▶ [Work to be completed]:
With the pictures excluded, repeat every entry exactly.

______

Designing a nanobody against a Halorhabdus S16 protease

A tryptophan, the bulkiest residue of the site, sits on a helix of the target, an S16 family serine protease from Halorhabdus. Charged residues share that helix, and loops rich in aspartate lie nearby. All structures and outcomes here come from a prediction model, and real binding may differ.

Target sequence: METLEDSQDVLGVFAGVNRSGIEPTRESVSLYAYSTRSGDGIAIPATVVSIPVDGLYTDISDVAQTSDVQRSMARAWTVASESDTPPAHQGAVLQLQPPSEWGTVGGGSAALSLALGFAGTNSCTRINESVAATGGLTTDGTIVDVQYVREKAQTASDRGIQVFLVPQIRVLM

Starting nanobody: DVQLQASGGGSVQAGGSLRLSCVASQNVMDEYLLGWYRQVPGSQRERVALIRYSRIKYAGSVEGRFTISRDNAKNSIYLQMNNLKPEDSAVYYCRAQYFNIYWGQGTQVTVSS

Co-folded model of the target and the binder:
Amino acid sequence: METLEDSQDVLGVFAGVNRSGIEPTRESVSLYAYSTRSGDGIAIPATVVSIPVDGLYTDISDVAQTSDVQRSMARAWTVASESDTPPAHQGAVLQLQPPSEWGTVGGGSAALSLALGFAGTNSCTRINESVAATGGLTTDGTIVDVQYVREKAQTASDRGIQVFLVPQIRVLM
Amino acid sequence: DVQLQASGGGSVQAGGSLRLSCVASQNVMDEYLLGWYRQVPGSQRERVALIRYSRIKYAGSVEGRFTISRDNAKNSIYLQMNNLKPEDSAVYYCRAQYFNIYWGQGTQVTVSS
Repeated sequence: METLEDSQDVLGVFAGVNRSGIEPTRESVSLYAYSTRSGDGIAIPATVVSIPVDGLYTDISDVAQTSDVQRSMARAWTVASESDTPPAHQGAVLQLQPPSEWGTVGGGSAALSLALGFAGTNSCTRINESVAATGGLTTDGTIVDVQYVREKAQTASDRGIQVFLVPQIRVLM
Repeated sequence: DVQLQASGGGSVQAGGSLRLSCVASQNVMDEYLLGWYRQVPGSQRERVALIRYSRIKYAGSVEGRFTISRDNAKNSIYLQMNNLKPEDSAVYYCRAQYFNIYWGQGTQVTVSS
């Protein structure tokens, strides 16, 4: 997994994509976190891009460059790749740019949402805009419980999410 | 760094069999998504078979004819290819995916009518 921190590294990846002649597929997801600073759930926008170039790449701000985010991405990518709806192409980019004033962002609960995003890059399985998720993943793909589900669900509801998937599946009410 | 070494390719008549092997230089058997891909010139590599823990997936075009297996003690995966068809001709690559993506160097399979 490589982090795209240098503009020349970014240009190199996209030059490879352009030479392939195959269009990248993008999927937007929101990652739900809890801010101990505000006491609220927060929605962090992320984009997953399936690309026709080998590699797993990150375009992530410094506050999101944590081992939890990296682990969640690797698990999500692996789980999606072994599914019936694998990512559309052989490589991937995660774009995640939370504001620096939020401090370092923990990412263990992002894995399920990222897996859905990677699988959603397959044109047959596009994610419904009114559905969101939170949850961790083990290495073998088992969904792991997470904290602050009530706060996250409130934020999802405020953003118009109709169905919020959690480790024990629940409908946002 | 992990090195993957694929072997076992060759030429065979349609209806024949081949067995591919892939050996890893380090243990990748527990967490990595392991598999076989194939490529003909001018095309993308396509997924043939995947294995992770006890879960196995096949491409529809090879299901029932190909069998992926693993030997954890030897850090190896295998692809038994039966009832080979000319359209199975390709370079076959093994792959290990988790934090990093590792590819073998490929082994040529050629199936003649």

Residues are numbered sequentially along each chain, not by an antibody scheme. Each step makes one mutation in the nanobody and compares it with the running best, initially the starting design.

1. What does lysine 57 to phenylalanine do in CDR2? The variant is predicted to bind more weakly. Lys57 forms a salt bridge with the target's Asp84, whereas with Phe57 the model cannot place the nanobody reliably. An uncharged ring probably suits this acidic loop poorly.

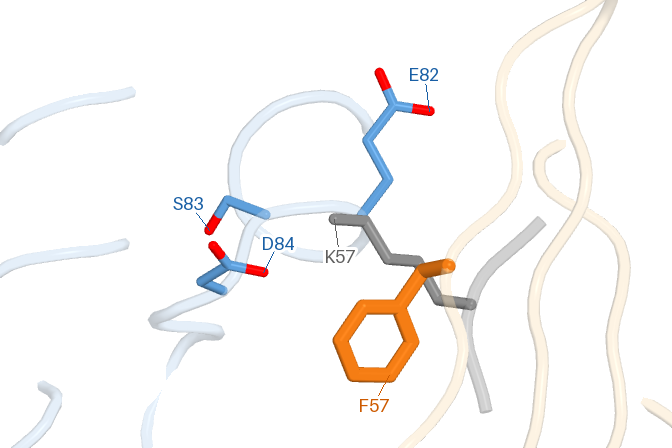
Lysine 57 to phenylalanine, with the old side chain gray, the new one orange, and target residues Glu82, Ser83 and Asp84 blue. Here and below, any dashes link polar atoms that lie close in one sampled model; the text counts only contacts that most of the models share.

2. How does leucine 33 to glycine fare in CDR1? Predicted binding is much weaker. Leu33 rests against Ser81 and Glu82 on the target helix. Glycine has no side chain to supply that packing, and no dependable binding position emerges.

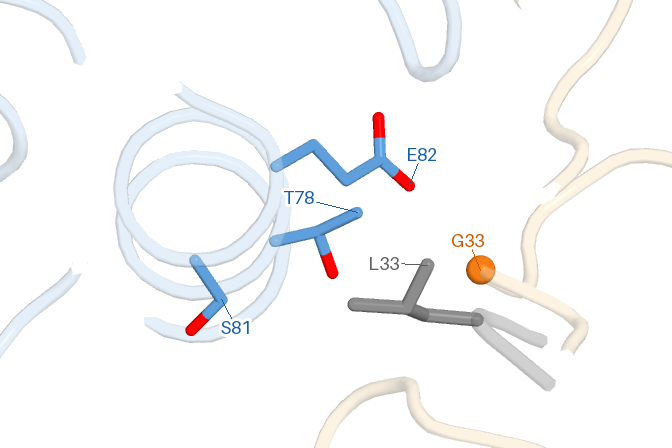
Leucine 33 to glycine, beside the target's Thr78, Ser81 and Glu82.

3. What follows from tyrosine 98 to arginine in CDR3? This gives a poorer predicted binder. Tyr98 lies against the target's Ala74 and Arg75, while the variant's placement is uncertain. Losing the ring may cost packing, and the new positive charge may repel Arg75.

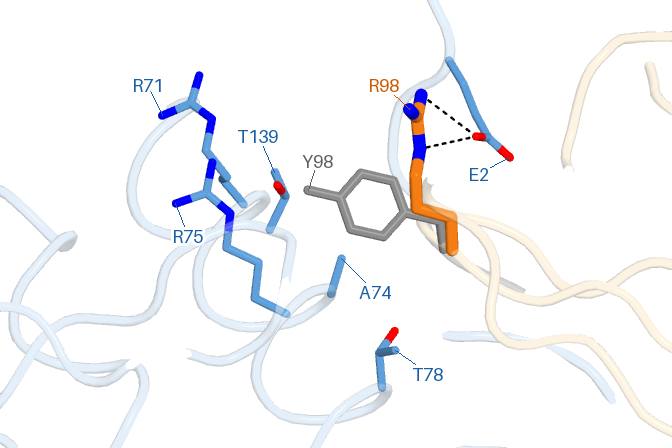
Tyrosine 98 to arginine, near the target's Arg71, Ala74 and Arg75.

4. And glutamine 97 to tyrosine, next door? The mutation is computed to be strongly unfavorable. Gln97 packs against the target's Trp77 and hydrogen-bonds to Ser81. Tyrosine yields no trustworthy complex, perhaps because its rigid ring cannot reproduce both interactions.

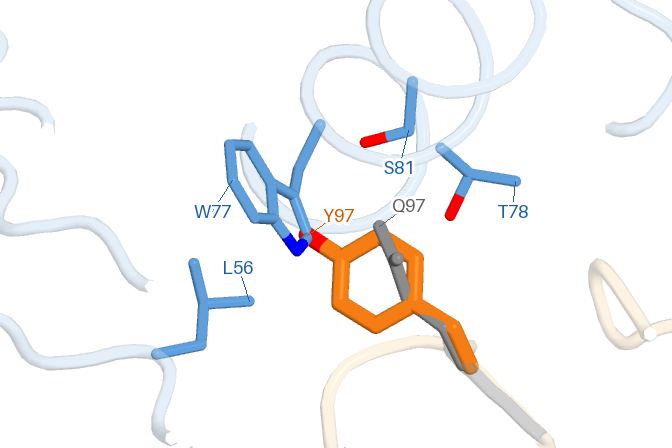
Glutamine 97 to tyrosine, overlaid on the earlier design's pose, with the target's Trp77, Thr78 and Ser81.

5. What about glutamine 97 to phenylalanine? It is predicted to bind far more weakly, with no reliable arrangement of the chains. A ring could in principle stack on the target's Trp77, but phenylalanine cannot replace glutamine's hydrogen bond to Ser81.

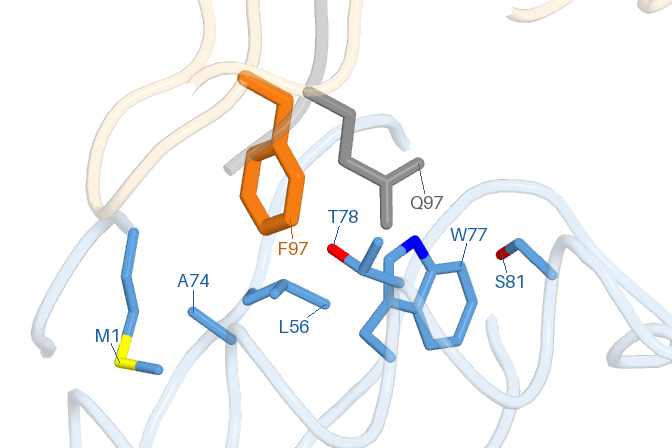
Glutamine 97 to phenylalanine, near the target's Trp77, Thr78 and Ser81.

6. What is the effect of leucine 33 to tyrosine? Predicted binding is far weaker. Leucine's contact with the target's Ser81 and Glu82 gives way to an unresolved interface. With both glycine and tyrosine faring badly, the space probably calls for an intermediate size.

______

▶ [Your solution]:
Designing a nanobody against a Halorhabdus S16 protease

A tryptophan, the bulkiest residue of the site, sits on a helix of the target, an S16 family serine protease from Halorhabdus. Charged residues share that helix, and loops rich in aspartate lie nearby. All structures and outcomes here come from a prediction model, and real binding may differ.

Target sequence: METLEDSQDVLGVFAGVNRSGIEPTRESVSLYAYSTRSGDGIAIPATVVSIPVDGLYTDISDVAQTSDVQRSMARAWTVASESDTPPAHQGAVLQLQPPSEWGTVGGGSAALSLALGFAGTNSCTRINESVAATGGLTTDGTIVDVQYVREKAQTASDRGIQVFLVPQIRVLM

Starting nanobody: DVQLQASGGGSVQAGGSLRLSCVASQNVMDEYLLGWYRQVPGSQRERVALIRYSRIKYAGSVEGRFTISRDNAKNSIYLQMNNLKPEDSAVYYCRAQYFNIYWGQGTQVTVSS

Co-folded model of the target and the binder:
Amino acid sequence: METLEDSQDVLGVFAGVNRSGIEPTRESVSLYAYSTRSGDGIAIPATVVSIPVDGLYTDISDVAQTSDVQRSMARAWTVASESDTPPAHQGAVLQLQPPSEWGTVGGGSAALSLALGFAGTNSCTRINESVAATGGLTTDGTIVDVQYVREKAQTASDRGIQVFLVPQIRVLM
Amino acid sequence: DVQLQASGGGSVQAGGSLRLSCVASQNVMDEYLLGWYRQVPGSQRERVALIRYSRIKYAGSVEGRFTISRDNAKNSIYLQMNNLKPEDSAVYYCRAQYFNIYWGQGTQVTVSS
Repeated sequence: METLEDSQDVLGVFAGVNRSGIEPTRESVSLYAYSTRSGDGIAIPATVVSIPVDGLYTDISDVAQTSDVQRSMARAWTVASESDTPPAHQGAVLQLQPPSEWGTVGGGSAALSLALGFAGTNSCTRINESVAATGGLTTDGTIVDVQYVREKAQTASDRGIQVFLVPQIRVLM
Repeated sequence: DVQLQASGGGSVQAGGSLRLSCVASQNVMDEYLLGWYRQVPGSQRERVALIRYSRIKYAGSVEGRFTISRDNAKNSIYLQMNNLKPEDSAVYYCRAQYFNIYWGQGTQVTVSS
């Protein structure tokens, strides 16, 4: 997994994509976190891009460059790749740019949402805009419980999410 | 760094069999998504078979004819290819995916009518 921190590294990846002649597929997801600073759930926008170039790449701000985010991405990518709806192409980019004033962002609960995003890059399985998720993943793909589900669900509801998937599946009410 | 070494390719008549092997230089058997891909010139590599823990997936075009297996003690995966068809001709690559993506160097399979 490589982090795209240098503009020349970014240009190199996209030059490879352009030479392939195959269009990248993008999927937007929101990652739900809890801010101990505000006491609220927060929605962090992320984009997953399936690309026709080998590699797993990150375009992530410094506050999101944590081992939890990296682990969640690797698990999500692996789980999606072994599914019936694998990512559309052989490589991937995660774009995640939370504001620096939020401090370092923990990412263990992002894995399920990222897996859905990677699988959603397959044109047959596009994610419904009114559905969101939170949850961790083990290495073998088992969904792991997470904290602050009530706060996250409130934020999802405020953003118009109709169905919020959690480790024990629940409908946002 | 992990090195993957694929072997076992060759030429065979349609209806024949081949067995591919892939050996890893380090243990990748527990967490990595392991598999076989194939490529003909001018095309993308396509997924043939995947294995992770006890879960196995096949491409529809090879299901029932190909069998992926693993030997954890030897850090190896295998692809038994039966009832080979000319359209199975390709370079076959093994792959290990988790934090990093590792590819073998490929082994040529050629199936003649």

Residues are numbered sequentially along each chain, not by an antibody scheme. Each step makes one mutation in the nanobody and compares it with the running best, initially the starting design.

1. What does lysine 57 to phenylalanine do in CDR2? The variant is predicted to bind more weakly. Lys57 forms a salt bridge with the target's Asp84, whereas with Phe57 the model cannot place the nanobody reliably. An uncharged ring probably suits this acidic loop poorly.

Lysine 57 to phenylalanine, with the old side chain gray, the new one orange, and target residues Glu82, Ser83 and Asp84 blue. Here and below, any dashes link polar atoms that lie close in one sampled model; the text counts only contacts that most of the models share.

2. How does leucine 33 to glycine fare in CDR1? Predicted binding is much weaker. Leu33 rests against Ser81 and Glu82 on the target helix. Glycine has no side chain to supply that packing, and no dependable binding position emerges.

Leucine 33 to glycine, beside the target's Thr78, Ser81 and Glu82.

3. What follows from tyrosine 98 to arginine in CDR3? This gives a poorer predicted binder. Tyr98 lies against the target's Ala74 and Arg75, while the variant's placement is uncertain. Losing the ring may cost packing, and the new positive charge may repel Arg75.

Tyrosine 98 to arginine, near the target's Arg71, Ala74 and Arg75.

4. And glutamine 97 to tyrosine, next door? The mutation is computed to be strongly unfavorable. Gln97 packs against the target's Trp77 and hydrogen-bonds to Ser81. Tyrosine yields no trustworthy complex, perhaps because its rigid ring cannot reproduce both interactions.

Glutamine 97 to tyrosine, overlaid on the earlier design's pose, with the target's Trp77, Thr78 and Ser81.

5. What about glutamine 97 to phenylalanine? It is predicted to bind far more weakly, with no reliable arrangement of the chains. A ring could in principle stack on the target's Trp77, but phenylalanine cannot replace glutamine's hydrogen bond to Ser81.

Glutamine 97 to phenylalanine, near the target's Trp77, Thr78 and Ser81.

6. What is the effect of leucine 33 to tyrosine? Predicted binding is far weaker. Leucine's contact with the target's Ser81 and Glu82 gives way to an unresolved interface. With both glycine and tyrosine faring badly, the space probably calls for an intermediate size.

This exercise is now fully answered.